Relationships between weight status and child, parent and community characteristics in preschool children.

Child Obesity Research Centre, Faculty of Education, University of Wollongong, Wollongong NSW, Australia.
International journal of pediatric obesity: IJPO: an official journal of the International Association for the Study of Obesity (Impact Factor: 3.03). 07/2008; 4(1):54-60. DOI: 10.1080/17477160802199984
Source: PubMed

ABSTRACT To examine, using an Ecological Systems Theoretical framework, relationships between weight status and child, parent and community characteristics and risk factors among preschool children.
Cross-sectional data was collected from 140 children and their parents from 11 randomly selected preschools. Outcome variables included: motor development; perceived competence; objectively measured physical activity; time spent in active and quiet play; location and number of televisions; parental rules around physical activity and time spent watching television; availability of sport and physical activity programs; and parks and open spaces and access to footpaths.
Overweight children spent more time in quiet play and watching television and less time in active play and physical activity. Perceived competence and motor development were similar for both overweight and non-overweight children. Associations between weight status and several parent and community characteristics were not evident, except for access to footpaths. Overweight children had greater access to footpaths compared with non-overweight children (p=0.046).

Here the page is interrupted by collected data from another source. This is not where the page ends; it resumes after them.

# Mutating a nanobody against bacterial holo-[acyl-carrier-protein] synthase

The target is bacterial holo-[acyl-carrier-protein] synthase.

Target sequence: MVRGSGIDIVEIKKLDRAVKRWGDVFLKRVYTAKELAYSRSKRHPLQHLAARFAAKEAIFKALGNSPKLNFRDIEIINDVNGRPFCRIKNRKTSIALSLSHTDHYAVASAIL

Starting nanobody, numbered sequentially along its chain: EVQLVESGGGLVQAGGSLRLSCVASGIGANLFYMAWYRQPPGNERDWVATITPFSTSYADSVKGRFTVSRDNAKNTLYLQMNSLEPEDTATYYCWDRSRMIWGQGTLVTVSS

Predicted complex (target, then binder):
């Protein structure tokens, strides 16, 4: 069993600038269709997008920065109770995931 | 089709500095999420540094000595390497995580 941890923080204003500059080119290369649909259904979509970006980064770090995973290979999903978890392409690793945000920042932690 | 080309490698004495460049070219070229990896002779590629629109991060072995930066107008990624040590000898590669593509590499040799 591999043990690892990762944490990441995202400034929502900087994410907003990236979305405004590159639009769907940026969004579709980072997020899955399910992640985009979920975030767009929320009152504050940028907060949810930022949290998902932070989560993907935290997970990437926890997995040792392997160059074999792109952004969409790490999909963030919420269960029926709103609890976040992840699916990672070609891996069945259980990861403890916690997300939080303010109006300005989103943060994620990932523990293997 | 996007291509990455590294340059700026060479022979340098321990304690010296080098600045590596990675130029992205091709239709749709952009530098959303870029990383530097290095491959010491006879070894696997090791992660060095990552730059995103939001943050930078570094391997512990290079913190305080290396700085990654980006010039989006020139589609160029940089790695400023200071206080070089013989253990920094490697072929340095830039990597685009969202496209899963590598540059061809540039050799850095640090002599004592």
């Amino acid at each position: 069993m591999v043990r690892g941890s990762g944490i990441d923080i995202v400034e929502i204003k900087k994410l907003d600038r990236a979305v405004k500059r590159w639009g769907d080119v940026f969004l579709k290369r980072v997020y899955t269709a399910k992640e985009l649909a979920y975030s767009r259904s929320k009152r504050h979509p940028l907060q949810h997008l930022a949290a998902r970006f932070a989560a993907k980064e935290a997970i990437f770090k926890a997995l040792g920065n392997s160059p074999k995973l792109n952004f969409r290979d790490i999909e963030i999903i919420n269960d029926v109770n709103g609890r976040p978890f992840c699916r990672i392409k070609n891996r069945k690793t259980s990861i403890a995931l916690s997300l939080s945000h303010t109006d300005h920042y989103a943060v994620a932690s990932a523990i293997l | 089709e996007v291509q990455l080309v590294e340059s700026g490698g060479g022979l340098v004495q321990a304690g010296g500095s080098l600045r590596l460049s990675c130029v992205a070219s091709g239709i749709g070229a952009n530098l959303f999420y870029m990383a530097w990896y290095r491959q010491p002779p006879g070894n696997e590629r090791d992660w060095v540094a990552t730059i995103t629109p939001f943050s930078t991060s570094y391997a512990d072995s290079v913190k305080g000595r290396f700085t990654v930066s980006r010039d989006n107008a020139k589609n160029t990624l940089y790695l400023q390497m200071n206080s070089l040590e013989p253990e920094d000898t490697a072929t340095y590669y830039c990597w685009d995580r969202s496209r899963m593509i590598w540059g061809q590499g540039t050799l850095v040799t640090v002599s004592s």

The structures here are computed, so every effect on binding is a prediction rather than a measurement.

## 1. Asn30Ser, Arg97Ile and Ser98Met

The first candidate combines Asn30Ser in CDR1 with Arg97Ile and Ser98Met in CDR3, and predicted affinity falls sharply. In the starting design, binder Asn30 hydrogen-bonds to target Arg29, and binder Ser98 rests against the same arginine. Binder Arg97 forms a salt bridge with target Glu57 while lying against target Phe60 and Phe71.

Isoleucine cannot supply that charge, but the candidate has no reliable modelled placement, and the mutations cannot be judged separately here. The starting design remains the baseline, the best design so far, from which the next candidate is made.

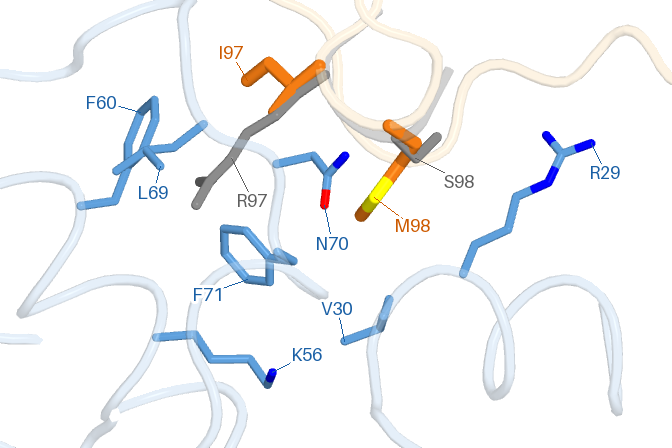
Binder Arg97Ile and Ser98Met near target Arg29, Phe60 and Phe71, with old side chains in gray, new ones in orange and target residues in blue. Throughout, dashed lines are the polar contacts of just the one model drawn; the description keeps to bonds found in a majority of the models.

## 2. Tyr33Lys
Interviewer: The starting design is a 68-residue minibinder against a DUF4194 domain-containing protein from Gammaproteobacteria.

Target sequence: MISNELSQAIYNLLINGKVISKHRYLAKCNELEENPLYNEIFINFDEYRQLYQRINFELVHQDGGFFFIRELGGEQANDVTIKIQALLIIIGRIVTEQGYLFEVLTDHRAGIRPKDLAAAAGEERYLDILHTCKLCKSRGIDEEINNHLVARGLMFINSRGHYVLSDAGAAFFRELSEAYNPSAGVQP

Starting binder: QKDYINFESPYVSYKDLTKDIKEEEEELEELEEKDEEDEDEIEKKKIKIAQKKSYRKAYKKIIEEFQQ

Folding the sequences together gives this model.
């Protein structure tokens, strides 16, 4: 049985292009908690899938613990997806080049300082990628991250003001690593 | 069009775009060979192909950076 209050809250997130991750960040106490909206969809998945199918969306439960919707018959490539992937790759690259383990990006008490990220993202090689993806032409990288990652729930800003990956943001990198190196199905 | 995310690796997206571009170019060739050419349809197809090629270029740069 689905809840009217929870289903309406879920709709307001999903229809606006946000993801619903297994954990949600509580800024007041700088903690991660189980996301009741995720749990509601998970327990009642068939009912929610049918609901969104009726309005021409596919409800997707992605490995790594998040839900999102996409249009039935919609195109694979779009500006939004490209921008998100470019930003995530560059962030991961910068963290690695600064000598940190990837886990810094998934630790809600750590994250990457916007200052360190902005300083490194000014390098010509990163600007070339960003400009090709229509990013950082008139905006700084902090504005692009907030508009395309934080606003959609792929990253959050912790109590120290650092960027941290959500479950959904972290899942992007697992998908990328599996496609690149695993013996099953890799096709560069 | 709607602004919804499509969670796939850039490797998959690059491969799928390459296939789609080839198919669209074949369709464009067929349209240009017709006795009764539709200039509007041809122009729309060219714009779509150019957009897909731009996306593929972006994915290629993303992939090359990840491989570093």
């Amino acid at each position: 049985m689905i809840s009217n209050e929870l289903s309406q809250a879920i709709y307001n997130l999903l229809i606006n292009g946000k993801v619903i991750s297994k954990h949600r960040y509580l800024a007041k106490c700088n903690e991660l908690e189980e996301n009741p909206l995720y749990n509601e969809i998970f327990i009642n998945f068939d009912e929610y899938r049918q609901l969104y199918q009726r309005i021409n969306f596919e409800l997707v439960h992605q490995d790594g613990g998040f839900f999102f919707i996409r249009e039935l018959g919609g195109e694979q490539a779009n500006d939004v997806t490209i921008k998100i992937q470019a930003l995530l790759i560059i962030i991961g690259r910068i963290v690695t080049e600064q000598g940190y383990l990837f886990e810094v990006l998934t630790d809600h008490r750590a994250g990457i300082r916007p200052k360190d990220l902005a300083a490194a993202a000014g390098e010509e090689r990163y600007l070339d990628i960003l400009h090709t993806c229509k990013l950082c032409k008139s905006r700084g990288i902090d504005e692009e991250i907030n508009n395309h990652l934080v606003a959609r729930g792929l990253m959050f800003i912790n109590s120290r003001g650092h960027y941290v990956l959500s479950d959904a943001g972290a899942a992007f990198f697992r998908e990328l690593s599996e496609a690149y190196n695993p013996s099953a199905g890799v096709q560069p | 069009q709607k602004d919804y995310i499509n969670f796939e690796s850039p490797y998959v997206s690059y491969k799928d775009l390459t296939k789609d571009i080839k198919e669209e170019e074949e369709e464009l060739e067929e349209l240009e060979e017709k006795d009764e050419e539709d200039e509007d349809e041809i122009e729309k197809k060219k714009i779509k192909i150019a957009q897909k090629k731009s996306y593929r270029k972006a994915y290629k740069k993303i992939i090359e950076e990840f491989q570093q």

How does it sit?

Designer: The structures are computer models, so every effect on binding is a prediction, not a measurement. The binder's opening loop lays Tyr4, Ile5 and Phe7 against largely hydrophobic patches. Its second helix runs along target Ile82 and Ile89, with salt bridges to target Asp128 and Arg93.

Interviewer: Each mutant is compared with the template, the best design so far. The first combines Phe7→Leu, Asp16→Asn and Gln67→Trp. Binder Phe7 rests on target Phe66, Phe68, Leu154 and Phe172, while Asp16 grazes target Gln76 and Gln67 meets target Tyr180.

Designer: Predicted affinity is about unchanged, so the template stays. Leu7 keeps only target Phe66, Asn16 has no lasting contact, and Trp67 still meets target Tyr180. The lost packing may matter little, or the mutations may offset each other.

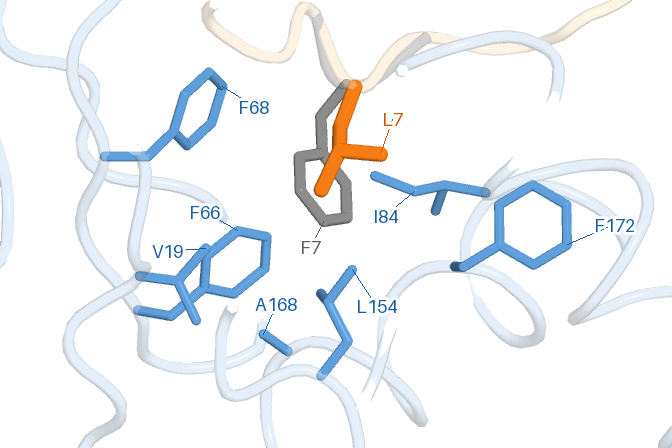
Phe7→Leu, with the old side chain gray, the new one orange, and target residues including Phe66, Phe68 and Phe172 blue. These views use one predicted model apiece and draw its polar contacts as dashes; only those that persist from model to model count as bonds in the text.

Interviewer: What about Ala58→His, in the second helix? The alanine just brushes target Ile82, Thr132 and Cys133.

The results reported here showed little difference between overweight and non-overweight children in relation to a variety of child, parent and community variables. However, for some characteristics, differences in older children have been reported. Longitudinal studies are required to confirm when these characteristics begin to differ, what effects these differences have on behaviour and weight-status, and therefore when targeted treatment should be provided during a child's development.